Baldwin County commissioners will get raises of about 50 percent thanks to a bill passed during the chaotic last week of the Legislature’s regular session.
The exact amount of the raise is unclear. Current salaries are $33,600. The commission chairman, currently Chris Elliott, receives an additional $5,000 because the position includes executive, administrative and ceremonial duties.
Using a formula, the new salaries will be tied to Baldwin County’s median family income and could go up to $50,000 or more. Every four years at the end of a term, the salaries would be recalculated and could rise or fall depending how well the income of Baldwin citizens has fared.
“I just thought it was deserved,” said Rep. Steve McMillan, R-Gulf Shores, the chief sponsor of the bill. “If someone is going to run countywide in as large a county as Baldwin, it really is a full-time job.”
The commissioners did not ask for the additional compensation, McMillan said, although they did thank him for it. “I just felt like it was time for it to be done. It hasn’t been done in years.”
The new salaries are effective when the next term begins in 2018. In future years, the reset of the salaries will also be effective with the new commissioner terms.
The salary structure is similar to that of the Legislature, which several several years ago gave itself hefty pay raises tied to the state’s median income level for a family.
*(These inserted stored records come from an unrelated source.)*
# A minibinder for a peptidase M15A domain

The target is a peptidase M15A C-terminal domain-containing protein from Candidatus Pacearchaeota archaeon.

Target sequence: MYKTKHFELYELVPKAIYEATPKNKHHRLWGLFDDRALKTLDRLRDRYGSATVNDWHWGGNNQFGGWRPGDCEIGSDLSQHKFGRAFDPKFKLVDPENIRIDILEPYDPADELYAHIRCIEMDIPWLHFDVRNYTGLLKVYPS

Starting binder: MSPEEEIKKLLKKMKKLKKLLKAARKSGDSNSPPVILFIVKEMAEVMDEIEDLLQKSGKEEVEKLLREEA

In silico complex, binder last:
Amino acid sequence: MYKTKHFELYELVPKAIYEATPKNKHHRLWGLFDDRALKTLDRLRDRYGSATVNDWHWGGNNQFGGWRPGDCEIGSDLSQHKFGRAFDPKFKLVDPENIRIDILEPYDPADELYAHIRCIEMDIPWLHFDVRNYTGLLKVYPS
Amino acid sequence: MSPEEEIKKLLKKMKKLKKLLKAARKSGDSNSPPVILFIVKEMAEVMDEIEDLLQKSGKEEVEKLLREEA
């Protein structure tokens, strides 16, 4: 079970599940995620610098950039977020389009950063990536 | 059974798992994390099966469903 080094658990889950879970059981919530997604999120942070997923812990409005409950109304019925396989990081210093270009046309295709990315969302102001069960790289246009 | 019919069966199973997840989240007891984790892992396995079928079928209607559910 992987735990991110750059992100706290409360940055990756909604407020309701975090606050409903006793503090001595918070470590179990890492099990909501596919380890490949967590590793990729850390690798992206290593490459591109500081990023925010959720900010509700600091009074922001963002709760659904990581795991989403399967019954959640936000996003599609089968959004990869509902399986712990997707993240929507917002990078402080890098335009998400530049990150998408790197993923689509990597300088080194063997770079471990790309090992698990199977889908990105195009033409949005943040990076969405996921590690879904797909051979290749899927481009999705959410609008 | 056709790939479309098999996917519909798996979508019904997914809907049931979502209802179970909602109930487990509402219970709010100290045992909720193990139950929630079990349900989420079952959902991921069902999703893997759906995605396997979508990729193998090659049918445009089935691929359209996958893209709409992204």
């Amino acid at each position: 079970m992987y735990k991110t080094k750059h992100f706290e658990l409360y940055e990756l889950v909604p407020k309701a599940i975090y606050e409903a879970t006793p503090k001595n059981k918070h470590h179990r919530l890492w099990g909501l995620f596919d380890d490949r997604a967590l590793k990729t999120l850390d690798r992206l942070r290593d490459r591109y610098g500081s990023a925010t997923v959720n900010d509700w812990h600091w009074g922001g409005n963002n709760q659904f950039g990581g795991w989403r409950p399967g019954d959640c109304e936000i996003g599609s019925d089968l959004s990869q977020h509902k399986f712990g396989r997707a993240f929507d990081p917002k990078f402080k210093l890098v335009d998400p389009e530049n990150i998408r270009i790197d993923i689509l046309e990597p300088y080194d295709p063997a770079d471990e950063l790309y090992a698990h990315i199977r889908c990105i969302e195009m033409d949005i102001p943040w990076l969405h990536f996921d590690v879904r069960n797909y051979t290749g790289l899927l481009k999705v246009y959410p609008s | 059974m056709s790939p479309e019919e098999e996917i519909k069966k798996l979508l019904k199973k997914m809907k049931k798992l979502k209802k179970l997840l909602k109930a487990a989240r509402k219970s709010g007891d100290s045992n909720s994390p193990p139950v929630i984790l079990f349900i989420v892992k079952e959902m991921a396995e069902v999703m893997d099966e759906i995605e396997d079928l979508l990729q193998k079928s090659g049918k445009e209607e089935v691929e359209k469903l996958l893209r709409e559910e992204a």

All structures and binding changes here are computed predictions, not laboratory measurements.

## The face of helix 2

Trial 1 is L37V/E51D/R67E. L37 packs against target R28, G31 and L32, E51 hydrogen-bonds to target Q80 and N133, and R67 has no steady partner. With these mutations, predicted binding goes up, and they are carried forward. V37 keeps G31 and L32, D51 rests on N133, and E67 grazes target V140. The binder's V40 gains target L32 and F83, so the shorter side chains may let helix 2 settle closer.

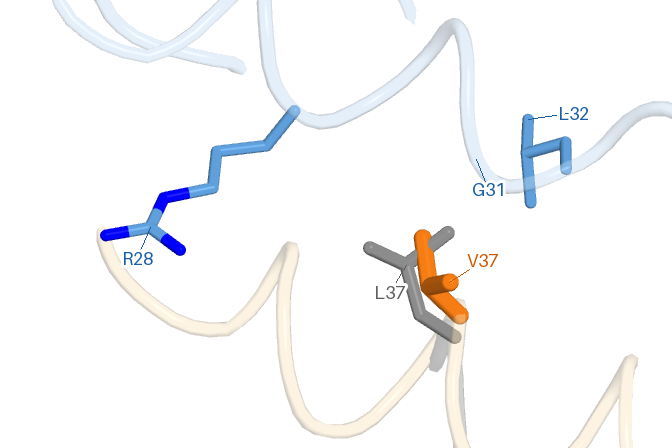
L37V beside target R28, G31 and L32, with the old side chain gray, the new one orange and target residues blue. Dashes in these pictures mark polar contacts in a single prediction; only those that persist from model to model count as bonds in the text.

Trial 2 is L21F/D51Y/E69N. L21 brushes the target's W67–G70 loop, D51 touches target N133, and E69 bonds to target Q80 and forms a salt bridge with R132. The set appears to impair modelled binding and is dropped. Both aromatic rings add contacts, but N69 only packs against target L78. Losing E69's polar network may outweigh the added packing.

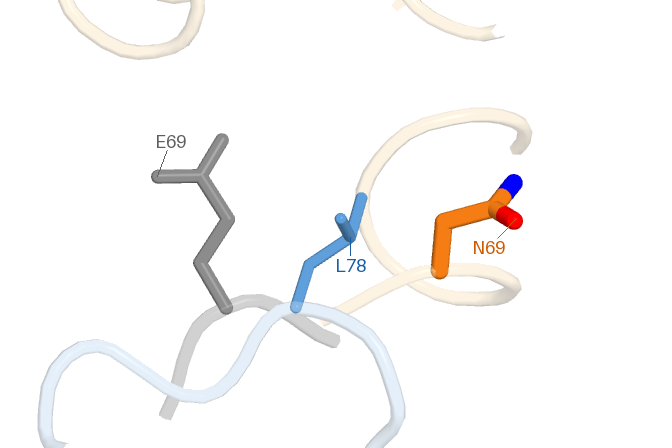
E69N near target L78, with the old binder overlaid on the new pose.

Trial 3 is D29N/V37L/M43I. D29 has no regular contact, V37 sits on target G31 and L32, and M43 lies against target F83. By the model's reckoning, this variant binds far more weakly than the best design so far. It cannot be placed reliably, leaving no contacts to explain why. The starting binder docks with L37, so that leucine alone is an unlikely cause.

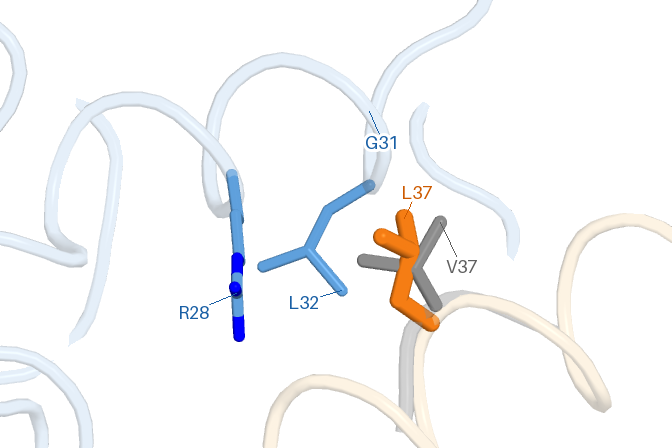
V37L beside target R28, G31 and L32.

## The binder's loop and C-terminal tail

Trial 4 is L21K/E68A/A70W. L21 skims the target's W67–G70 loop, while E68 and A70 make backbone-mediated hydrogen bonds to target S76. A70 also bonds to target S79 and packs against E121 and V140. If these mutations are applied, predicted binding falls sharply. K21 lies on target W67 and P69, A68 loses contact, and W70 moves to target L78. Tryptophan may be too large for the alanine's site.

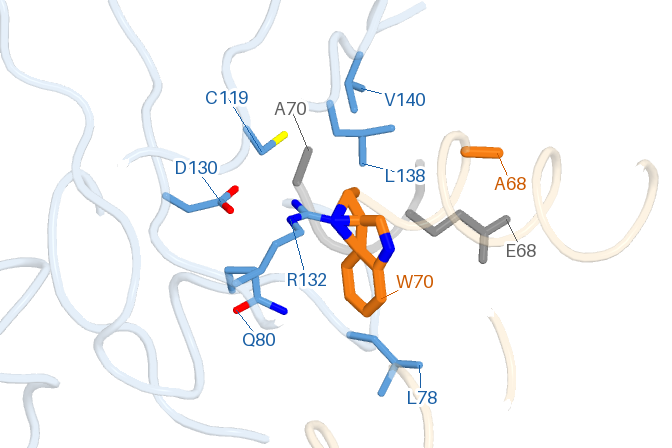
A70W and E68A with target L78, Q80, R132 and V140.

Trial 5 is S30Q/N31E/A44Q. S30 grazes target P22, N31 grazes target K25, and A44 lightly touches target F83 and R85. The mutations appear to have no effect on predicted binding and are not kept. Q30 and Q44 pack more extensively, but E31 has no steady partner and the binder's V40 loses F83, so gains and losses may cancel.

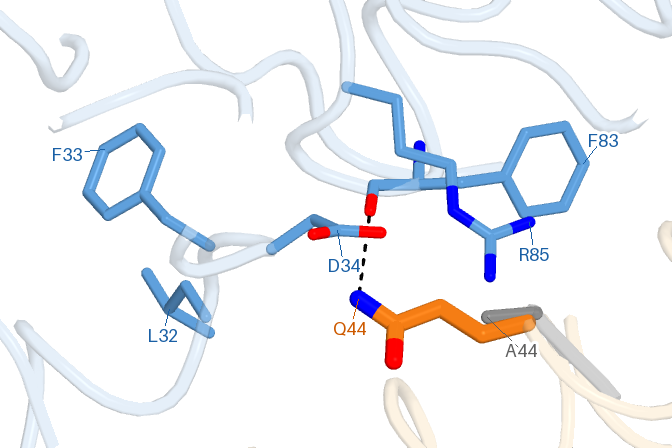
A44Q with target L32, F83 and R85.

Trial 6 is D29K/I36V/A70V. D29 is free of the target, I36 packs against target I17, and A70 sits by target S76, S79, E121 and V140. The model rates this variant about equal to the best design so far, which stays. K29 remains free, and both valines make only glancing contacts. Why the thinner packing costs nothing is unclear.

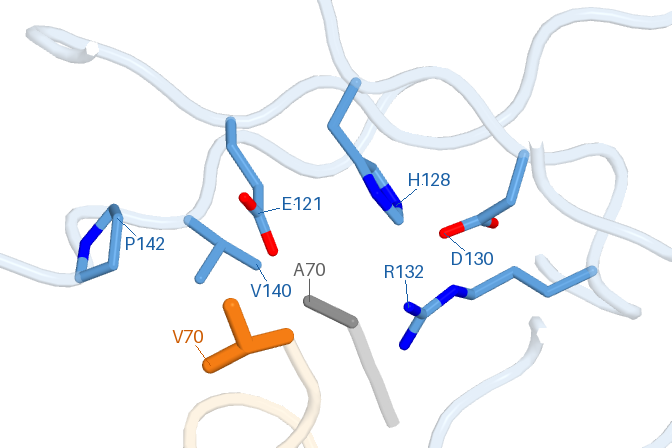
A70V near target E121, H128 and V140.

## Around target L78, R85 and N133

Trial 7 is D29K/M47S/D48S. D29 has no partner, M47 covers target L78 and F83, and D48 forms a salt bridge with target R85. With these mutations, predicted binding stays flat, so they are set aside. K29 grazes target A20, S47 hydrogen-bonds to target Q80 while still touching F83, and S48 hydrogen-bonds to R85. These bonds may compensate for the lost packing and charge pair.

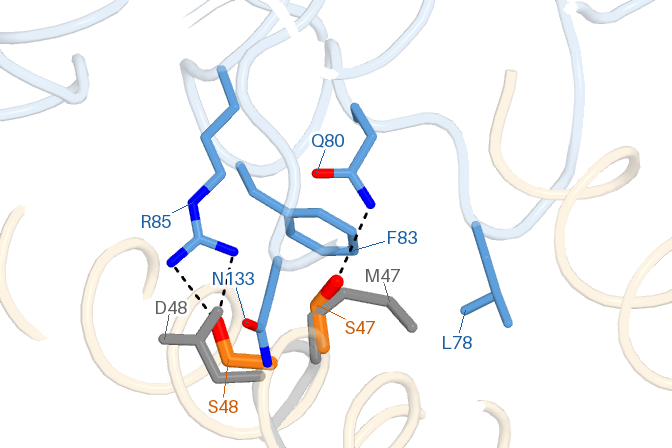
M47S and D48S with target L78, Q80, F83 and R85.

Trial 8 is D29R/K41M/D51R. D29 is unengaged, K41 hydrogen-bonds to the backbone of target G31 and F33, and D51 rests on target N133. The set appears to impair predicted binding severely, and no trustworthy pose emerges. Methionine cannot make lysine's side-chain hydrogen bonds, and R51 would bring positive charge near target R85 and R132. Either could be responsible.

The move drew widespread criticism at the time because of the state’s overall financial condition.
Currently, the median family income of $50,524 for Baldwin County dates to 2015, according to U.S. Census data and other sources.
Here’s how the new salaries will be calculated, according to the bill. It will be the average of the median annual household income in Baldwin County for the previous four years, as ascertained and adjusted by the Alabama Department of Labor. The $5,000 in additional compensation for the commission chairman will remain as is.
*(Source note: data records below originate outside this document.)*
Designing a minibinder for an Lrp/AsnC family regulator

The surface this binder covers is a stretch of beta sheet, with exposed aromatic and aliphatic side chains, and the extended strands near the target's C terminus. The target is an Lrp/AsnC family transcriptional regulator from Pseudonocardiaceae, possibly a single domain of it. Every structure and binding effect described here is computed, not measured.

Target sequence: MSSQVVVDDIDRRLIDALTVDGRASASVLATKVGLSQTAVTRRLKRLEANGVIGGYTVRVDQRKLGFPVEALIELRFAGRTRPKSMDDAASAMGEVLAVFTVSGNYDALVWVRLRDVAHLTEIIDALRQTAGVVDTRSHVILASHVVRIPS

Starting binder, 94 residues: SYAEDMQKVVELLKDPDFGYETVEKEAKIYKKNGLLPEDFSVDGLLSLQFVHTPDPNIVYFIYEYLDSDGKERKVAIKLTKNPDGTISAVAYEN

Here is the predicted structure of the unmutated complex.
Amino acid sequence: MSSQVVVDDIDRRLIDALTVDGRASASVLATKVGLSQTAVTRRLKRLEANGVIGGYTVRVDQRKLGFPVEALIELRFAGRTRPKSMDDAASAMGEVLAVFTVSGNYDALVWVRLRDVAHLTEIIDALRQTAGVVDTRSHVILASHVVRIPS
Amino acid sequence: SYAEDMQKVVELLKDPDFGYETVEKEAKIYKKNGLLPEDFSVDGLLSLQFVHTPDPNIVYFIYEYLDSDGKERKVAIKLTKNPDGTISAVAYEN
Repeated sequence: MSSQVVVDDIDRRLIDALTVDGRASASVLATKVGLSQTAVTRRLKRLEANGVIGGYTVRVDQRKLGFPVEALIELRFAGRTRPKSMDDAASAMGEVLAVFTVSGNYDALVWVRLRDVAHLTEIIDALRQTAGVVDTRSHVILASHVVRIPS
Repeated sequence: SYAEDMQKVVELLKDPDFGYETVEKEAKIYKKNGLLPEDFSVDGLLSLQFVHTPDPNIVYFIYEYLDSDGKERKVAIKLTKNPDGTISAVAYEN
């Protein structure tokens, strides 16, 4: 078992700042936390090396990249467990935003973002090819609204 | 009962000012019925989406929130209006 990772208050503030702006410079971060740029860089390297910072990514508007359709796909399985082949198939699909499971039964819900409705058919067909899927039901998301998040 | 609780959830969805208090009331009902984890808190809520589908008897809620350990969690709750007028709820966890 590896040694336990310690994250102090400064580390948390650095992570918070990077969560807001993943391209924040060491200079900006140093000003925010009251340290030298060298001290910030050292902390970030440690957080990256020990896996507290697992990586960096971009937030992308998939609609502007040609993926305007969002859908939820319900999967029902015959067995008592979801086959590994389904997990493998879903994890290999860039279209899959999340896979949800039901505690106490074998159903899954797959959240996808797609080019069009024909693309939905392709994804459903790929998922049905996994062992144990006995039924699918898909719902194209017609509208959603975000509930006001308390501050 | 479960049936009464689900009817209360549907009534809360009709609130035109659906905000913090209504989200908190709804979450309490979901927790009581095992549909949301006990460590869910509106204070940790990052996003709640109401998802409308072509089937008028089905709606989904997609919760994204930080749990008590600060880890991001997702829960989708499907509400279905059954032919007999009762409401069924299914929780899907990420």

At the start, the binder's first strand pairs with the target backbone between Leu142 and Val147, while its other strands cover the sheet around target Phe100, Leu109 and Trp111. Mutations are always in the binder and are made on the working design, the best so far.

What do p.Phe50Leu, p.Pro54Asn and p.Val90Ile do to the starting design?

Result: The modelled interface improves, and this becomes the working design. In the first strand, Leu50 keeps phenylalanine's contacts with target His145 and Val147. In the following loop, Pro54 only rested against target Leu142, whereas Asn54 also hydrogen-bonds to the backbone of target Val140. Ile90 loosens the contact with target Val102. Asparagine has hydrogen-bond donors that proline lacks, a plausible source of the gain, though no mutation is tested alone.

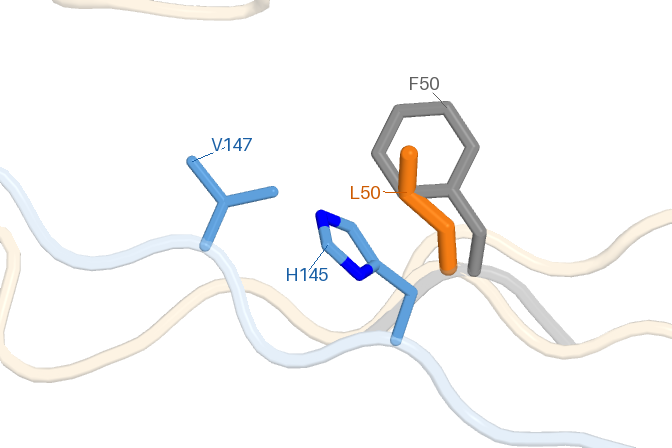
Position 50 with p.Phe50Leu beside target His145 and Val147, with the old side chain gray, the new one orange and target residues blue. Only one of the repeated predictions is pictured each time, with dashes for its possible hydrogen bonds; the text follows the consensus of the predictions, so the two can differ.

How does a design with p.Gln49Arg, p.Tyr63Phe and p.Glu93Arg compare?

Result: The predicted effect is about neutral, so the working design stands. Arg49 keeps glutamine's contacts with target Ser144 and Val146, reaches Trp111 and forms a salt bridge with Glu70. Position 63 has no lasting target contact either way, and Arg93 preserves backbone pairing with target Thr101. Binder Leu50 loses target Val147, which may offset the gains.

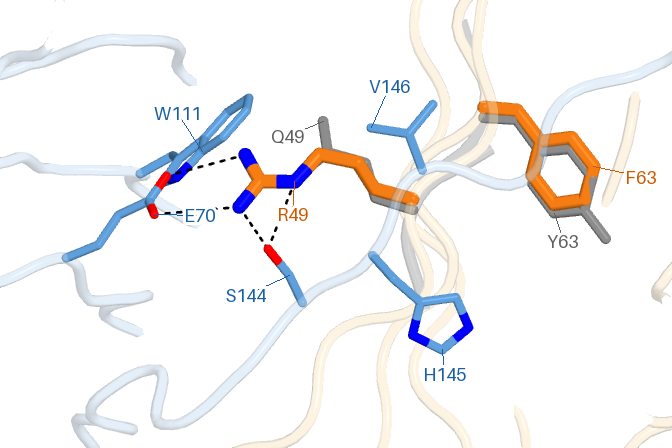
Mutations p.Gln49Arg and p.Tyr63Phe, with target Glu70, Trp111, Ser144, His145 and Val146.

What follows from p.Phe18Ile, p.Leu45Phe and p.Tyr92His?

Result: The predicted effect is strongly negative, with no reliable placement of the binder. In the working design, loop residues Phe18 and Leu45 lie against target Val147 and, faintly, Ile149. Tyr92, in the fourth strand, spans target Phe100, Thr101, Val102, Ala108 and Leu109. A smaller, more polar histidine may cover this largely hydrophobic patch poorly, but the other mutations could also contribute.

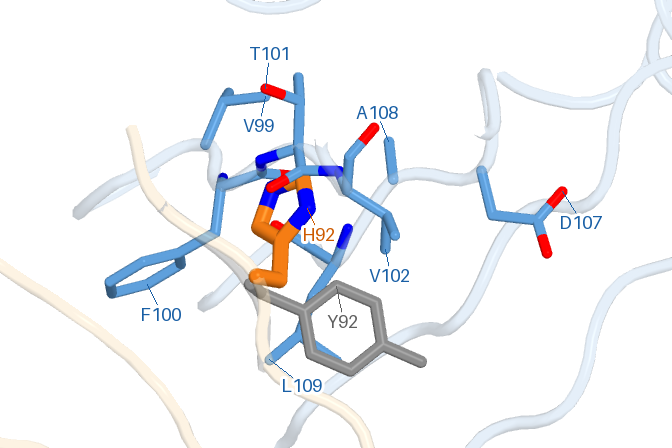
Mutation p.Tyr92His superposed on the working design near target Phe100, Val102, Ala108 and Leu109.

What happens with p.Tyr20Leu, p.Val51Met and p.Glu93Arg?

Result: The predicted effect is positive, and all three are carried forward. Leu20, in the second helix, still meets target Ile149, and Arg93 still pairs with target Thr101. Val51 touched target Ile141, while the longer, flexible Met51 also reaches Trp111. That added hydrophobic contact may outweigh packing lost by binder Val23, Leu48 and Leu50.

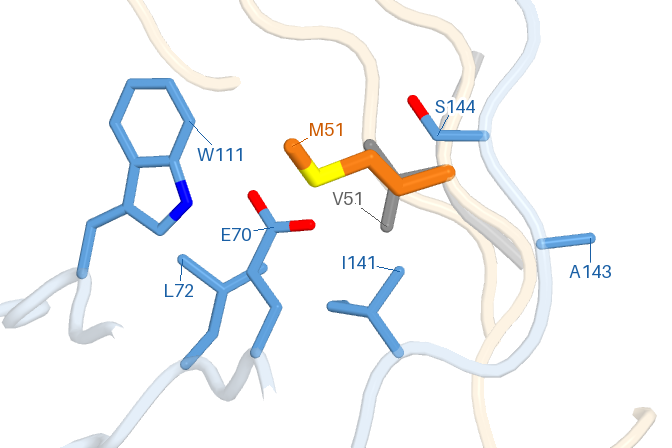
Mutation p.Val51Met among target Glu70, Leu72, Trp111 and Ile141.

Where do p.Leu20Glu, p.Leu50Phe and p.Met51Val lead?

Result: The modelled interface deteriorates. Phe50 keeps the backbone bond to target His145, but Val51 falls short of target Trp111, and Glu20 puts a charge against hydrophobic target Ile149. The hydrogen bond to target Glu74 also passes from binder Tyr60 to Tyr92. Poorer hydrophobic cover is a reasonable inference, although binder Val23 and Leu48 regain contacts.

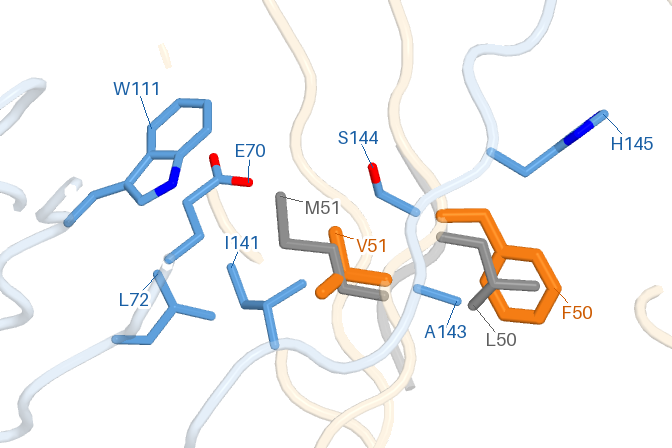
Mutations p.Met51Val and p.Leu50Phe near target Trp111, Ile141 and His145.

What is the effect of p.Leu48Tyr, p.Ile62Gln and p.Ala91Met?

Anyone who prefers not to accept the raise may choose to donate it instead.
The bill was not introduced until early April. Longtime County Commissioner Frank Burt said he did not learn it had passed until Friday morning. He said he did not push local legislators to work for the raise, but said he also thinks the commission deserved it.
“I think the job has grown so tremendously,” Burt said. “It’s a full-time job.”
Population growth calls for more roads, and the commission is spending more time on development-related issues such as subdivisions and zoning, he said.
Although the raise came up rather quickly as the session was coming to an end, it wasn’t a new idea, Burt said. Four years ago the Legislature set out to enact a similar bill. Because the raise was discussed in County Commission work sessions, it quickly drew opposition, Burt said.
Second, there was an amendment to the bill that inadvertently set the maximum raise at 4 percent every four years, he said. The commission sought an attorney general’s opinion on that point and were told the resulting opinion interpreted the language as limiting the raises to that amount. That is what the commission received, Burt said.
As often happens when a legislative session is ending with a rush to get bills passed, items such as the commissioners’ salary increase come to light later. This year, raises of $20,000 each also went to the sheriff and revenue commissioner. The sheriff has been making $95,794 for many years, while the revenue commissioner has been making $90,000.
Also passing in the final week was the controversial school funding bill in which School Superintendent Eddie Tyler and commissioners restructured sales taxes to deliver more road money to the commission and a permanent source of revenue to the schools.
Although both the commission and the school board were mostly happy with the plan, not all citizens were. Some thought the plan was deliberately kept quiet, some thought the schools gave up too much money to the commission and some believed there should have been a public vote on any tax issues.